═══ RECORDS FOR PROCESSING ═══
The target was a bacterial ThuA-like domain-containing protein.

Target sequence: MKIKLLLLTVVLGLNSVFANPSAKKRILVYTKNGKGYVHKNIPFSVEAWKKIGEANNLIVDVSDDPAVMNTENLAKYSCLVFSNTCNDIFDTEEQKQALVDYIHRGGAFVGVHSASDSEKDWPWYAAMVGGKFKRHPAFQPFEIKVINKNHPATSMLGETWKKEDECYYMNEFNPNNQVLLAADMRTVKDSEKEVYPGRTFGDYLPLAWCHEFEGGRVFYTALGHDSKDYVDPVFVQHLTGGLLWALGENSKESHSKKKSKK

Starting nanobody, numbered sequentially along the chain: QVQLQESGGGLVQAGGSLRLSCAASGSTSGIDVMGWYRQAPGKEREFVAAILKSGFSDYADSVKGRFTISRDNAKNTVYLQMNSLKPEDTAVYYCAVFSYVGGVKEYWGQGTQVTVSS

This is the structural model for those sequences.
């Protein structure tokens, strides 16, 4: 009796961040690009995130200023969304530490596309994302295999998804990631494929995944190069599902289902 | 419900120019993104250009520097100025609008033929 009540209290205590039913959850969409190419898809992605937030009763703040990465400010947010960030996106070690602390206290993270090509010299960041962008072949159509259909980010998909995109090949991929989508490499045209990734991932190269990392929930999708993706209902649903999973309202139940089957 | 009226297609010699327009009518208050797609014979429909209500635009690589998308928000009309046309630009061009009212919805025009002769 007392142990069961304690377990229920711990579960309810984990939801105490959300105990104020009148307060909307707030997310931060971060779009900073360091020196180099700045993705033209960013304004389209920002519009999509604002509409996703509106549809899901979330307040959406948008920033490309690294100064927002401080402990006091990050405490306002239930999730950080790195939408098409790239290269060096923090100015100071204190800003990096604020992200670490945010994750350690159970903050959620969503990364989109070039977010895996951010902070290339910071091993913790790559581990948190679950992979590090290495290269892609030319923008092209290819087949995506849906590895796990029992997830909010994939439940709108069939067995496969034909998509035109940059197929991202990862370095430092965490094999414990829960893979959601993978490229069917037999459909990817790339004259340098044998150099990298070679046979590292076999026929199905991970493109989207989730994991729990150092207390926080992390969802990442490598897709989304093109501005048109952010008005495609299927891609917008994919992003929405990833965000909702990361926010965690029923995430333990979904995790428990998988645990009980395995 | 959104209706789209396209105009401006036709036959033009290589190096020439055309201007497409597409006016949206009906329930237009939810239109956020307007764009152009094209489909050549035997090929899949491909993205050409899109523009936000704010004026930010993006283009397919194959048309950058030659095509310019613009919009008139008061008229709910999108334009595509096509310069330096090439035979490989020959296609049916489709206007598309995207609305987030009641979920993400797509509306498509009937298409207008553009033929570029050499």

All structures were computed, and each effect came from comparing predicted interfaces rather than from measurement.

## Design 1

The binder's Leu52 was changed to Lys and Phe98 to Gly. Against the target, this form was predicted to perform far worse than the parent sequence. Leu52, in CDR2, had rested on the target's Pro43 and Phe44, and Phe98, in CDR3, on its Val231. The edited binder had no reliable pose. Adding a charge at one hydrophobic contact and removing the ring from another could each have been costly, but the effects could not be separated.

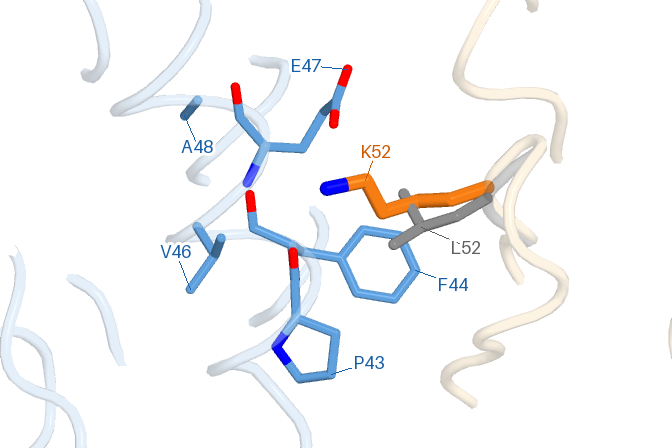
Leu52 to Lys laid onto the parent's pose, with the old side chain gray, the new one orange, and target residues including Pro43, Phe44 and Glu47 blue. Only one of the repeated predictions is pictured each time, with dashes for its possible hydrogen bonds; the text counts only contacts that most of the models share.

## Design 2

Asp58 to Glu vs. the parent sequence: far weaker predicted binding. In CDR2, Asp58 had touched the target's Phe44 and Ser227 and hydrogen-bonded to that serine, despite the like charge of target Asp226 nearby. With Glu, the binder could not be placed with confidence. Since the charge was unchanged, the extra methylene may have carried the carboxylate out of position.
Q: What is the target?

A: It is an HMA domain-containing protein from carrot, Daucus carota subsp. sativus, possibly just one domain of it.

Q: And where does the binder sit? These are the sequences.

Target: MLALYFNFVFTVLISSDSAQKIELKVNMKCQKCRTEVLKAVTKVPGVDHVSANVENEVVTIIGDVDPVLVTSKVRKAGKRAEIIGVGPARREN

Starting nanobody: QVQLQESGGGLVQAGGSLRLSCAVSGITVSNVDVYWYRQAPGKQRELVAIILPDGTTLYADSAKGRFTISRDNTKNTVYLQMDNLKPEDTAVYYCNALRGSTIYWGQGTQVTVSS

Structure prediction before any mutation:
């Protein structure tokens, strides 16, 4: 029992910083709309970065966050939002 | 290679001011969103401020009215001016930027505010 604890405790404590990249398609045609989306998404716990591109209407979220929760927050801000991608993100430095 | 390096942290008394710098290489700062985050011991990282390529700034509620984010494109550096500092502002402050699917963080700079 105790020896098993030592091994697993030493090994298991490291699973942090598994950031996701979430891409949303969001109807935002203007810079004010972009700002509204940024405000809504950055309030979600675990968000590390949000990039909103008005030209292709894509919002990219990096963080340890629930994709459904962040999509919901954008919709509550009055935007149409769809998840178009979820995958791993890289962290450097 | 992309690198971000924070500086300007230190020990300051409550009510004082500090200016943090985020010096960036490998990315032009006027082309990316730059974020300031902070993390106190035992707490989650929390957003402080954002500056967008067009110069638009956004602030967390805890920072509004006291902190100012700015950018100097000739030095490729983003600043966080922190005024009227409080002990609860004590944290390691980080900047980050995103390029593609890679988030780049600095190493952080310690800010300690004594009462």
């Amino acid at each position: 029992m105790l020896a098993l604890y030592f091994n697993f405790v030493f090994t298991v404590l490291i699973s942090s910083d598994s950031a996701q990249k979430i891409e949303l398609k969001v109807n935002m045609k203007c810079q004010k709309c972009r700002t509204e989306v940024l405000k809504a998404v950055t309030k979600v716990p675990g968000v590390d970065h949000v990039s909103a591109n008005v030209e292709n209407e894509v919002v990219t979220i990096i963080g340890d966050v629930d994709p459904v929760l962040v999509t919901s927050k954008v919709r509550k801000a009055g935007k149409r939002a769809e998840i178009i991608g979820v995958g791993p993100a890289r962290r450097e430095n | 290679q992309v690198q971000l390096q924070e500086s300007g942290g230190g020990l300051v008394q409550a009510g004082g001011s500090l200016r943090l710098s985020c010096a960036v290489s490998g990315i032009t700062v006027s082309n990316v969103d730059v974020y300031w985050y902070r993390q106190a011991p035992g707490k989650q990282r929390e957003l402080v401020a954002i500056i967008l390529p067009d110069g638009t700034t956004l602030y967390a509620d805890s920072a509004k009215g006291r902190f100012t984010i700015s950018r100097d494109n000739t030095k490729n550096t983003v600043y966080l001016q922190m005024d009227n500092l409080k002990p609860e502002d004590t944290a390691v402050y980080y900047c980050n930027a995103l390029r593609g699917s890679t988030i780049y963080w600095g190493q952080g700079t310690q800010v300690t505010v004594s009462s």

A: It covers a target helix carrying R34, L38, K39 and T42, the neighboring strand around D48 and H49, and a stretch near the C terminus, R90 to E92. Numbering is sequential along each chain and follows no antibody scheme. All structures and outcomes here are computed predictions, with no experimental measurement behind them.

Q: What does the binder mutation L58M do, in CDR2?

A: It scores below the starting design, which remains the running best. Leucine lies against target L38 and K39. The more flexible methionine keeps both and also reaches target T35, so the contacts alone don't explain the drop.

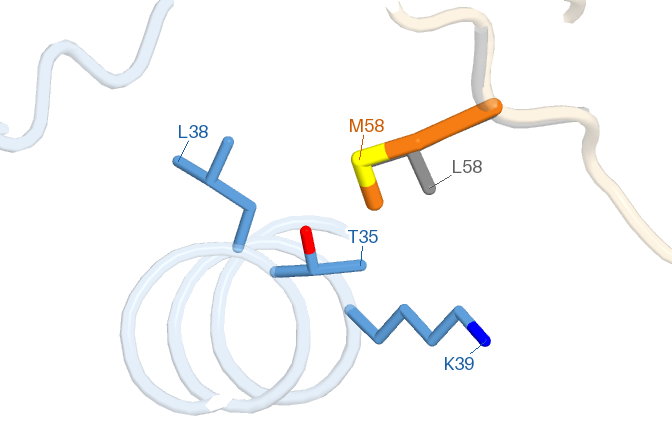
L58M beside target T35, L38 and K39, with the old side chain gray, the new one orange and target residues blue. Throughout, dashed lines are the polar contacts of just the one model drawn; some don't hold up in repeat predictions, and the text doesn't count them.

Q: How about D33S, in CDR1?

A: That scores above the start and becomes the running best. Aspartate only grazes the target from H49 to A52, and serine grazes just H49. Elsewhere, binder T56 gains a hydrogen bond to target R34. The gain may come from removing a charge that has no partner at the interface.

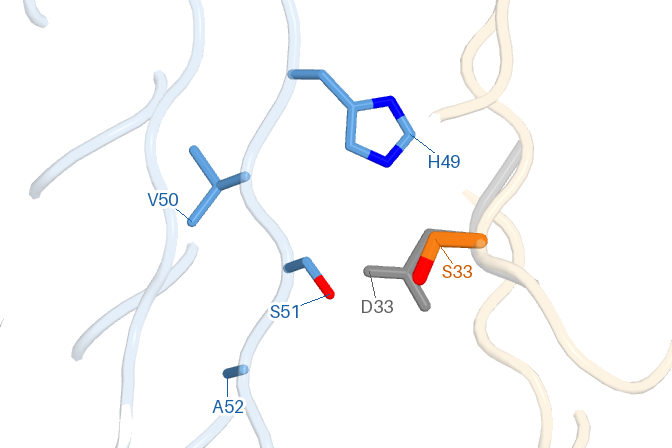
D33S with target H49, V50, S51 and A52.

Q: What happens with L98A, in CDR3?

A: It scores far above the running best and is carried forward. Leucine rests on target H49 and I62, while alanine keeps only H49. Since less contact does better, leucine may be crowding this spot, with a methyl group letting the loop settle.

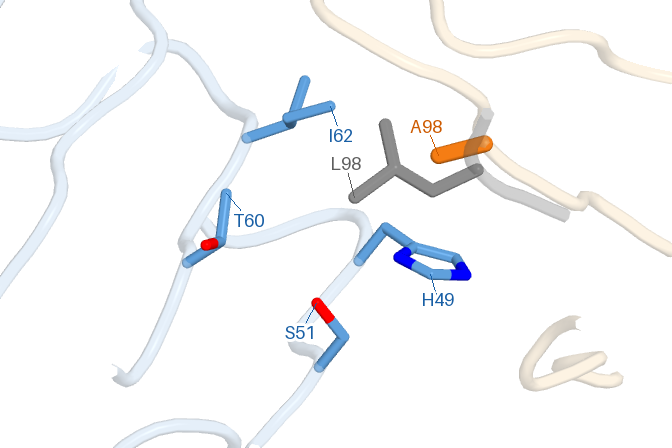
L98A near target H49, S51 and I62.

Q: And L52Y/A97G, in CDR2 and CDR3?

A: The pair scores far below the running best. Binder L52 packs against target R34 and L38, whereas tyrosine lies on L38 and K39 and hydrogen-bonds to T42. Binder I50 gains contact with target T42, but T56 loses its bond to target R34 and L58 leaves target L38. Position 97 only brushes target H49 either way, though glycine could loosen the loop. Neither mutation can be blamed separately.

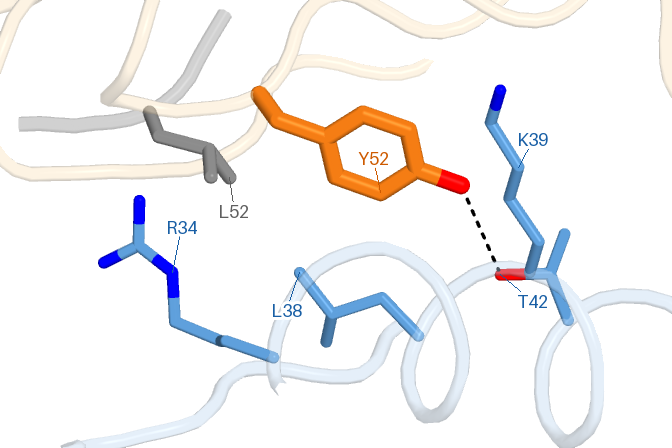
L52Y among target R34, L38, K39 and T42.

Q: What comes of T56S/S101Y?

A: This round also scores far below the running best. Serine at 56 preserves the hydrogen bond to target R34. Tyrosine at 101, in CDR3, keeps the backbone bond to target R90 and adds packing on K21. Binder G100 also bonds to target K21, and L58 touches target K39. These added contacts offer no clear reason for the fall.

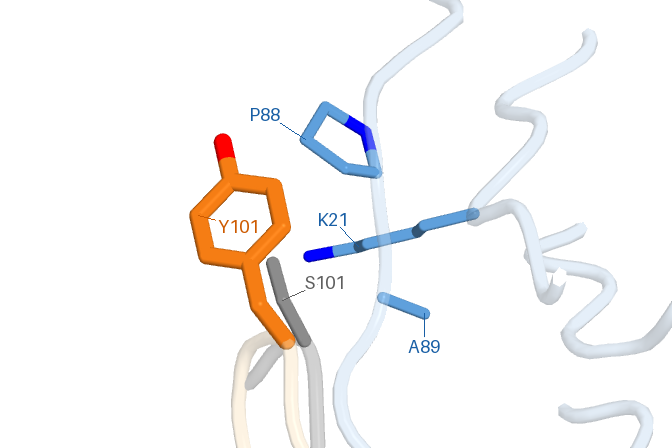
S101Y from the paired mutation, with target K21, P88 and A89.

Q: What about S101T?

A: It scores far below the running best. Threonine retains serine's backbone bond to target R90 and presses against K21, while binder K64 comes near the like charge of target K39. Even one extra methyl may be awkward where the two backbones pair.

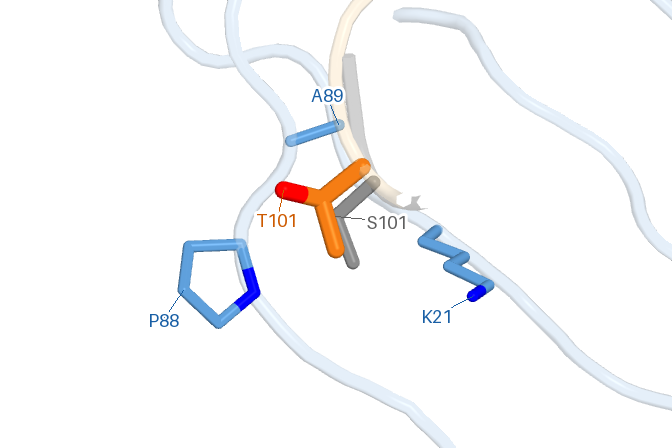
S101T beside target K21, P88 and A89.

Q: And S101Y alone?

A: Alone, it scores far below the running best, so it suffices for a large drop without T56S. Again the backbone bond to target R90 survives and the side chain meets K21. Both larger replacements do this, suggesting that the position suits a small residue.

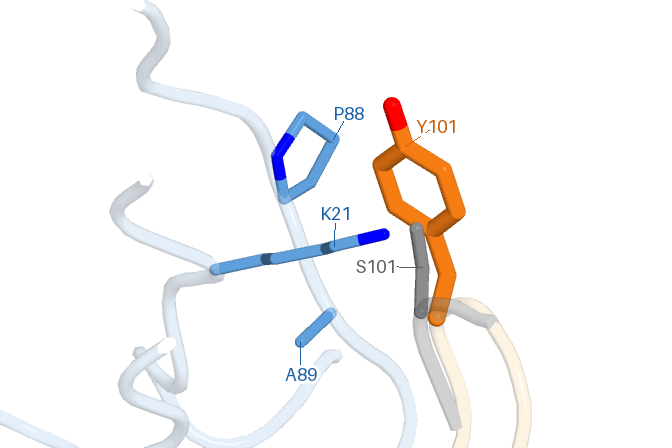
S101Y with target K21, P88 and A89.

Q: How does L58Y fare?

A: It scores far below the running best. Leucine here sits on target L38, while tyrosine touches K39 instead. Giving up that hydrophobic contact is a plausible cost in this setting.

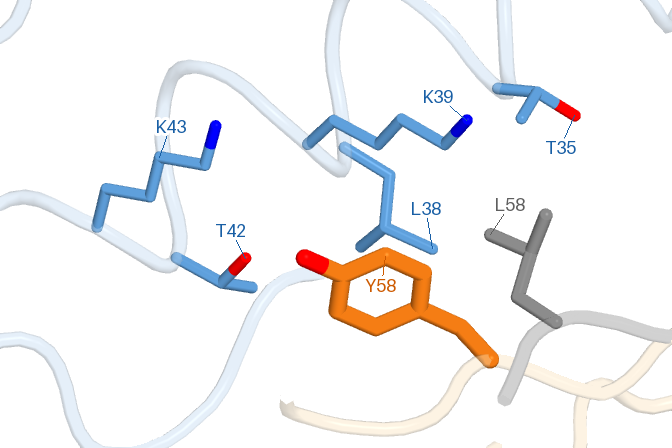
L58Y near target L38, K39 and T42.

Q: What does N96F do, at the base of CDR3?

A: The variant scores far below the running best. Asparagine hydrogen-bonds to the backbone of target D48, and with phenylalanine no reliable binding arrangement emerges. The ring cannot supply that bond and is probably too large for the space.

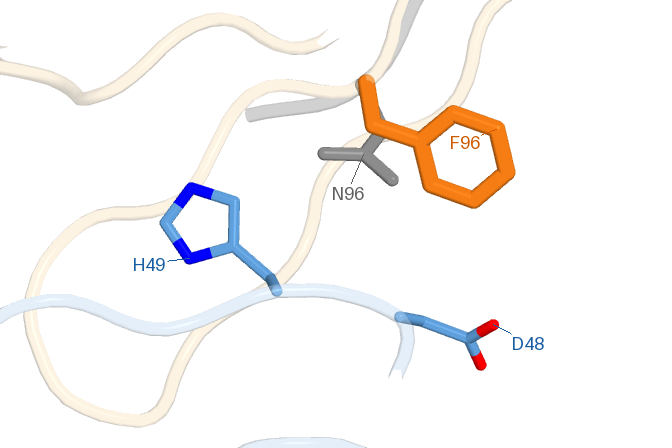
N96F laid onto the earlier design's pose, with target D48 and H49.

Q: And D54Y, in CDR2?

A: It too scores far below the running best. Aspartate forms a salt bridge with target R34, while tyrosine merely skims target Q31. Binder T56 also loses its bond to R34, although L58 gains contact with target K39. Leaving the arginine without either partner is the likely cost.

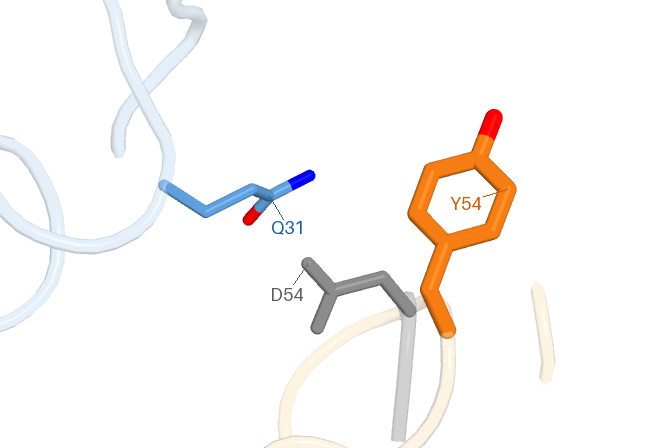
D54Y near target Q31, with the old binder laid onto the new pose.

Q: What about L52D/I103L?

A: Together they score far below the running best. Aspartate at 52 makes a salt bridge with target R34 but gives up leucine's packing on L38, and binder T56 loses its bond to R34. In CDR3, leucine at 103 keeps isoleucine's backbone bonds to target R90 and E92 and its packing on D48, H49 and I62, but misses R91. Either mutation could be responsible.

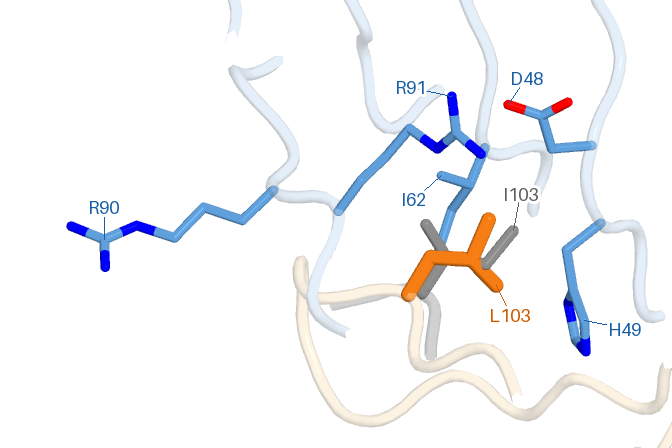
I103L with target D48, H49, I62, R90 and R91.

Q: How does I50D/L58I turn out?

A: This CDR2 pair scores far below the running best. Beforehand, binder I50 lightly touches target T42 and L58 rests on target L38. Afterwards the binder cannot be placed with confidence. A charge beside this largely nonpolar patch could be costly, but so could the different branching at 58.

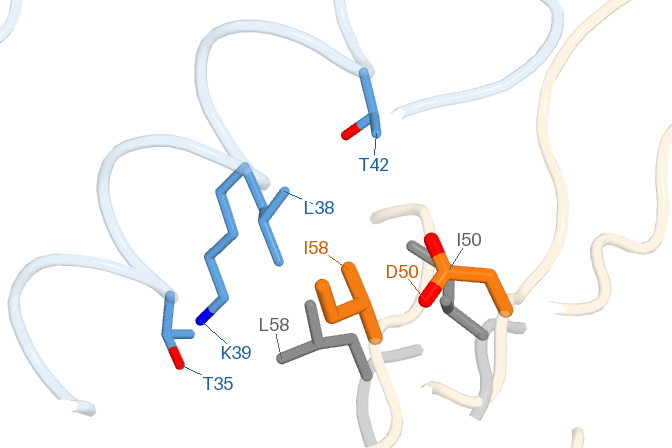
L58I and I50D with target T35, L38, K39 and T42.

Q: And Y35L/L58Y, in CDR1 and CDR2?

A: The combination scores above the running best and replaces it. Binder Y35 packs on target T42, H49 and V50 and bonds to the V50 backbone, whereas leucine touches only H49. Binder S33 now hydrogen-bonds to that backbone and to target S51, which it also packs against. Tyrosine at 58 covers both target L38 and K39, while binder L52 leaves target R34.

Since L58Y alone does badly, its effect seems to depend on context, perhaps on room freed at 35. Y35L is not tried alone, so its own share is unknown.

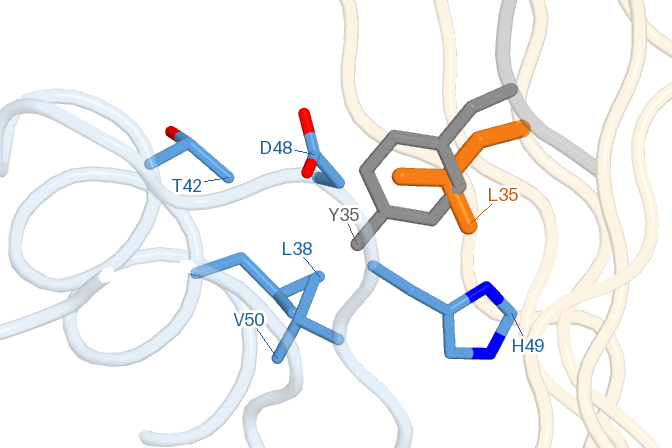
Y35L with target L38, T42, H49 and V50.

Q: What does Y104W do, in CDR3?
═══
--- TO DO ---
Copy out all lines from the material above that contain the string "domain".

--- WRITTEN RESPONSE ---
The target was a bacterial ThuA-like domain-containing protein.
A: It is an HMA domain-containing protein from carrot, Daucus carota subsp. sativus, possibly just one domain of it.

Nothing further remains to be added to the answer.